Из Парижа в Кадис | страница 5
Есть несчастные люди, ни во что не верящие, слабые, вечно сомневающиеся в существовании силы, безвольные, ищущие обоснование мужских поступков и стремящиеся опорочить всякий мужской поступок, который им непонятен. Кто-то из них сделал открытие, что этот человек назначил мне пенсион в тысячу двести франков, другие утверждают, что он подарил мне единовременно пятьдесят тысяч экю. Прости меня Господи, об этом даже написали где-то, не помню где! Сказать Вам, сударыня, что я лично получил от него за всю его — увы! — такую короткую жизнь? В тот вечер, когда шло представление «Калигулы», он подарил мне бронзовую статуэтку, а на следующий день после его свадьбы я получил пакетик с перьями. Надо сказать, правда, что эта статуэтка была подлинным произведением Бари, а этими перьями я написал «Мадемуазель де Бель-Иль». Гамлет был прав, говоря: «Man delights not me!»[1] — «Человек меня не восхищает!», если только те, кто пишет подобные гнусности, заслуживают имени «человек».
Вот какие воспоминания всколыхнулись во мне, когда я не сводил глаз с принца. Тот, другой принц, был его брат. Вдруг я увидел, как герцог де Монпансье подался назад и побледнел. Пытаясь выяснить причину испытанного им тягостного впечатления, я перевел глаза с ложи на сцену, и мне хватило одного взгляда, чтобы все понять. Вместо капли крови, которая в тот миг, когда падает голова Карла I, должна была просочиться сквозь доски эшафота, оставив отметину на лбу актера, игравшего роль Атоса, половину его лица покрывало кровавое пятно. При виде этого зрелища принц и содрогнулся от отвращения.

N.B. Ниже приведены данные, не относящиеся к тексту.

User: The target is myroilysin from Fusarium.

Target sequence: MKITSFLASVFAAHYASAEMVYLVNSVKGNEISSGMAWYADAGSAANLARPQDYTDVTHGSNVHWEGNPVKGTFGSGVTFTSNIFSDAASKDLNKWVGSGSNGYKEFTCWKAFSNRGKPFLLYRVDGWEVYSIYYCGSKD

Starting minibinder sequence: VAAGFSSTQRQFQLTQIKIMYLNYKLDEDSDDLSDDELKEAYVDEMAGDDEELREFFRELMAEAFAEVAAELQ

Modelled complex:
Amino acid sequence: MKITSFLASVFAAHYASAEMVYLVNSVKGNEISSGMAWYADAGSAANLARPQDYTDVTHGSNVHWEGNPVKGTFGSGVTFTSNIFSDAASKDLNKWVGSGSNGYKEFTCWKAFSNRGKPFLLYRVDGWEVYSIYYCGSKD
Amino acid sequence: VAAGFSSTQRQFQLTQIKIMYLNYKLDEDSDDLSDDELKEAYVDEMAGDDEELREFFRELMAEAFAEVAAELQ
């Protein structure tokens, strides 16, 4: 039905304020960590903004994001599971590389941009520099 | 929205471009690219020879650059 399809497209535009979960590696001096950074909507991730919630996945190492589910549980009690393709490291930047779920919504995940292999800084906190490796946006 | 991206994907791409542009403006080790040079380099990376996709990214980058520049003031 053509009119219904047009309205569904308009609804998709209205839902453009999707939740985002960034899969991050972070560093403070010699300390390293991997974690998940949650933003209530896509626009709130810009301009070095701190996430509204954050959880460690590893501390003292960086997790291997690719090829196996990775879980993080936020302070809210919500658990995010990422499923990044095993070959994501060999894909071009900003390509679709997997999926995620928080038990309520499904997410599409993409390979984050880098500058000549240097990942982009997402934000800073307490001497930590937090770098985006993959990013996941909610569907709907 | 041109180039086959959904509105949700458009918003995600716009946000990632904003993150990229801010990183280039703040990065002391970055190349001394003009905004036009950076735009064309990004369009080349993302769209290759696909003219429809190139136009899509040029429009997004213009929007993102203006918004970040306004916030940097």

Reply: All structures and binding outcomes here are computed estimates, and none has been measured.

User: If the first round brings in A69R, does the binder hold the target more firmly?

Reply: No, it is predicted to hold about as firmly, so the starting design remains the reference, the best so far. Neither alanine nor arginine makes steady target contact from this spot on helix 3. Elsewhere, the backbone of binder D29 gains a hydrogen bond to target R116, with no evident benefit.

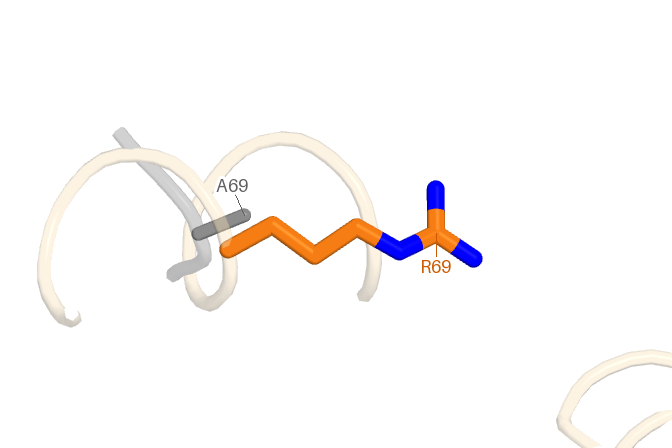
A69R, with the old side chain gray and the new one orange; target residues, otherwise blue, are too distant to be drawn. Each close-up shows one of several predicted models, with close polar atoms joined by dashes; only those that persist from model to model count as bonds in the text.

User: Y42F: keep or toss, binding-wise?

Не могу передать Вам, сударыня, какое тягостное ощущение я испытал, заметив это движение принца, которое он не смог сдержать. Даже если бы весь зал разразился свистом, это произвело бы на меня меньшее впечатление. Я вскочил со своего места, кинулся к ложе принца и вызвал доктора Паскье, находившегося рядом с его королевским высочеством. Когда доктор вышел, я сказал ему: «Паскье, передайте от моего имени принцу, что с завтрашнего дня сцена с эшафотом будет выброшена».
Что следует мне пояснить Вам, сударыня, вернее, не Вам, а только что упомянутым мной людям? Между избранными натурами существует особое взаимопонимание, позволяющее им восходить по всей цепи мысли, коль скоро они вошли в соприкосновение хотя бы с краешком последнего ее звена. Принц, никогда не встречавший меня в Тюильри, где я был всего один раз, 29 июля 1830 года, помнил о моей бескорыстной любви к его брату; он понимал, какие чувства заставили меня после роковой и преждевременной гибели герцога Орлеанского прервать отношения, которые я, возможно, мог бы укрепить с кем-нибудь из тех, кто его пережил; он слышал прощальный крик отчаяния, который я издал вместе со всей Францией; затем он видел, как я удалился, отказавшись употребить чье-либо влияние, готовый к новым битвам в царстве искусства, где я стремлюсь тоже быть принцем. Герцог де Монпансье пожелал познакомиться со мной. Нашим посредником был доктор Паскье. Неделю спустя после спектакля я оказался в Венсене и, беседуя с герцогом де Монпансье, впервые забыл на несколько минут, что герцог Орлеанский, этот принц с душою артиста, мертв. Итогом этой беседы стало обещание господина графа Дюша-теля выдать разрешение на создание театра тому человеку, которого я подберу.